(Records contained in a dataset)

• • • • • • •

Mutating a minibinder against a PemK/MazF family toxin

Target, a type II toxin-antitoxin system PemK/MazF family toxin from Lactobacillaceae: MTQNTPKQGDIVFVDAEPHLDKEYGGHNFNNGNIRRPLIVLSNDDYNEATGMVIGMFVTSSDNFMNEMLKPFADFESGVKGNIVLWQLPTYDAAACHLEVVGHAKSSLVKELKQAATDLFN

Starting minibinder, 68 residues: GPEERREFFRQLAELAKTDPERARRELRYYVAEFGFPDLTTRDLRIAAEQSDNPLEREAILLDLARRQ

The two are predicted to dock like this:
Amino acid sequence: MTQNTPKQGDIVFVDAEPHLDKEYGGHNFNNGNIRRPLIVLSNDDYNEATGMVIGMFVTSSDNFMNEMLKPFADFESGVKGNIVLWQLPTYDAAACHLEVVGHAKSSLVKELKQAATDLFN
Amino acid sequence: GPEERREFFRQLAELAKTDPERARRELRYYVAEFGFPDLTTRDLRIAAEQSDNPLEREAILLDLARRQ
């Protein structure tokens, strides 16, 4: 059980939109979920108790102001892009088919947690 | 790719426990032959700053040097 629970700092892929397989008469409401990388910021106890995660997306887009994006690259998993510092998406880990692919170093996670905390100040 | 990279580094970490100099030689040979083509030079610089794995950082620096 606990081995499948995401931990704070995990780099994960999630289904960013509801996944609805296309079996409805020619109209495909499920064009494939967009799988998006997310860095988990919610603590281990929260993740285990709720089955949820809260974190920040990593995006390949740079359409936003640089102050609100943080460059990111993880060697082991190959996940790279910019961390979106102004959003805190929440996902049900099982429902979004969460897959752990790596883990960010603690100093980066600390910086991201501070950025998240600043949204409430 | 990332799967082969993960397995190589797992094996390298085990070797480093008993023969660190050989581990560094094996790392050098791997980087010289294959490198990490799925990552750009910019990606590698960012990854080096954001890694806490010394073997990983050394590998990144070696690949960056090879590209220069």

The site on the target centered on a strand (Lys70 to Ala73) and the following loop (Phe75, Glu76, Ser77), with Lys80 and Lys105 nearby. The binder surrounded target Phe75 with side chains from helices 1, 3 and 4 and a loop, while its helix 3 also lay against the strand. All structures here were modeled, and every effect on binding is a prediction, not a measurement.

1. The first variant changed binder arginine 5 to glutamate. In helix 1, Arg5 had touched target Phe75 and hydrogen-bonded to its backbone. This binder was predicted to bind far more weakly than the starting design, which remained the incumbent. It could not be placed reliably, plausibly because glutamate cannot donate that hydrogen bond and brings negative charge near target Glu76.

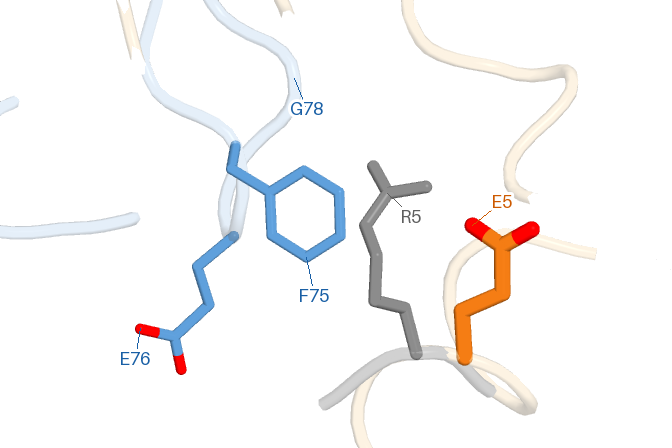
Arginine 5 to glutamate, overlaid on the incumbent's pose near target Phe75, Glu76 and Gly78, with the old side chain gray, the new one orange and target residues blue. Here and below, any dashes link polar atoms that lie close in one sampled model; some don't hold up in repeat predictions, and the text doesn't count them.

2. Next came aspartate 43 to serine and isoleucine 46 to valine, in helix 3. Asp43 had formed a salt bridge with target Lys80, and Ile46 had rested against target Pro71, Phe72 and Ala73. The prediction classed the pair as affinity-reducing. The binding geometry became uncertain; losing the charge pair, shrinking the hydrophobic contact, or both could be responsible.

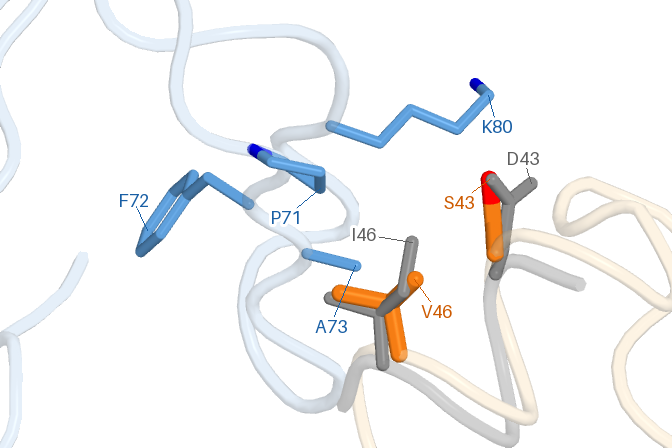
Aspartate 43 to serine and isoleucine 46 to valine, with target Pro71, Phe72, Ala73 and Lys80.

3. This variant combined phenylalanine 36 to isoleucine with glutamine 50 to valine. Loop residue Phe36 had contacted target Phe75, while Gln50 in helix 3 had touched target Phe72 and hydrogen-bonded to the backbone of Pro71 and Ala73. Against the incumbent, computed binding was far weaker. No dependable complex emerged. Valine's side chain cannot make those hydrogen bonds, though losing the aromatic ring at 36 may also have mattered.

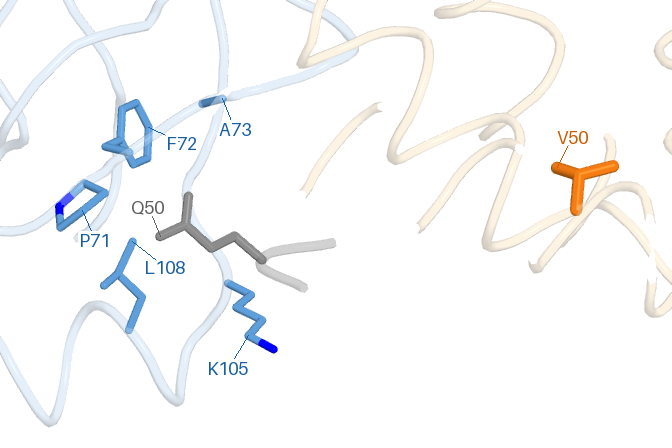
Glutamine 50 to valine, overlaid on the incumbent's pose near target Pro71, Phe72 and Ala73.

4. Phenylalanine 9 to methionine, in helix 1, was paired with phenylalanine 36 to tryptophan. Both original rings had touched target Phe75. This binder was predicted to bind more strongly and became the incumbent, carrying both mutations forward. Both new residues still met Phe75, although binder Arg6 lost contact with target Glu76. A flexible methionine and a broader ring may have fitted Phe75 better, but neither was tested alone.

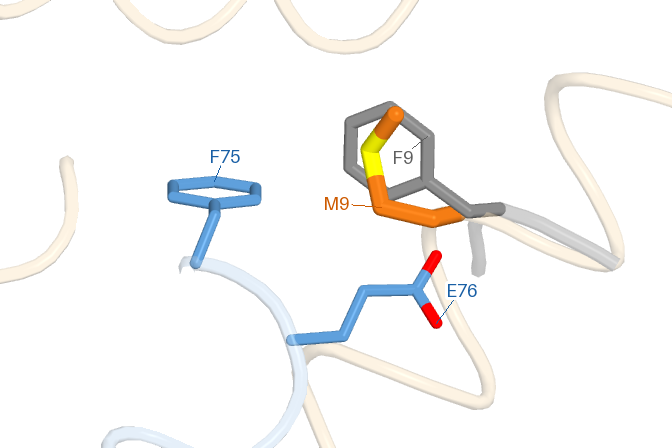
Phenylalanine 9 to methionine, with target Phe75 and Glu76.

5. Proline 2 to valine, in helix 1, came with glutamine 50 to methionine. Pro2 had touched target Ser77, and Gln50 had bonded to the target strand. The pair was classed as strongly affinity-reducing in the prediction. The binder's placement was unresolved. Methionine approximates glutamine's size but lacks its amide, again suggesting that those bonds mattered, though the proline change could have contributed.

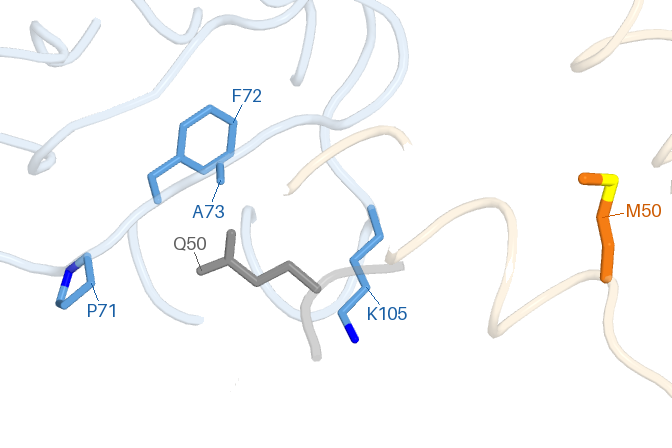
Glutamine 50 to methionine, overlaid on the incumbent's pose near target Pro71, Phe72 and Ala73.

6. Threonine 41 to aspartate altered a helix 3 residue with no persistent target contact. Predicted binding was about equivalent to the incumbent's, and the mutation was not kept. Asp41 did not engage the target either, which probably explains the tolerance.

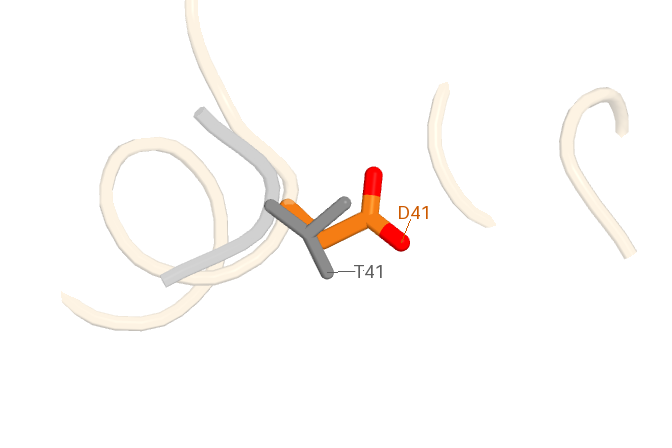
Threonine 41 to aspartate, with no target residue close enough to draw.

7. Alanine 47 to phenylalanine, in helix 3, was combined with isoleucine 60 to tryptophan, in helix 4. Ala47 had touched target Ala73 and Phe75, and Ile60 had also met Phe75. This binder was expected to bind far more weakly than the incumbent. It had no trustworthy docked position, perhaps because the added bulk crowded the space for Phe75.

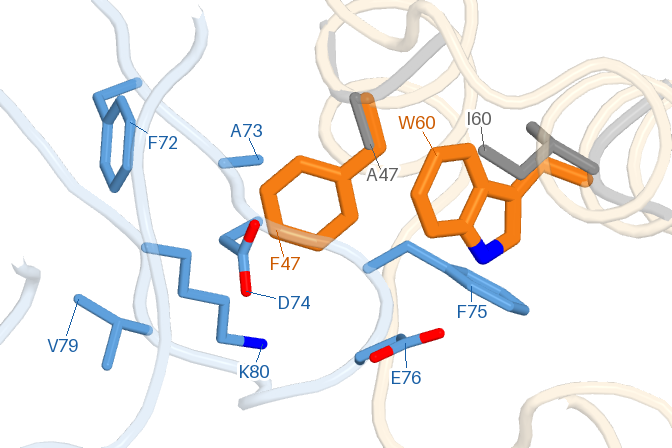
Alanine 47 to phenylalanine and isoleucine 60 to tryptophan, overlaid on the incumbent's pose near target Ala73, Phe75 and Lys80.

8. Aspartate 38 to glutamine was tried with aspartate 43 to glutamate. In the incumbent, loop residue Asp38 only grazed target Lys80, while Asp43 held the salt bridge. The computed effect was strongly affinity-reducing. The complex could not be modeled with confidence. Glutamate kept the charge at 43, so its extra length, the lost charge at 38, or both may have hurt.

• • • • • • •

*What the task asks*
Copy out each line of the data in which the word "hydrogen" appears.

*Written solution*
1. The first variant changed binder arginine 5 to glutamate. In helix 1, Arg5 had touched target Phe75 and hydrogen-bonded to its backbone. This binder was predicted to bind far more weakly than the starting design, which remained the incumbent. It could not be placed reliably, plausibly because glutamate cannot donate that hydrogen bond and brings negative charge near target Glu76.
3. This variant combined phenylalanine 36 to isoleucine with glutamine 50 to valine. Loop residue Phe36 had contacted target Phe75, while Gln50 in helix 3 had touched target Phe72 and hydrogen-bonded to the backbone of Pro71 and Ala73. Against the incumbent, computed binding was far weaker. No dependable complex emerged. Valine's side chain cannot make those hydrogen bonds, though losing the aromatic ring at 36 may also have mattered.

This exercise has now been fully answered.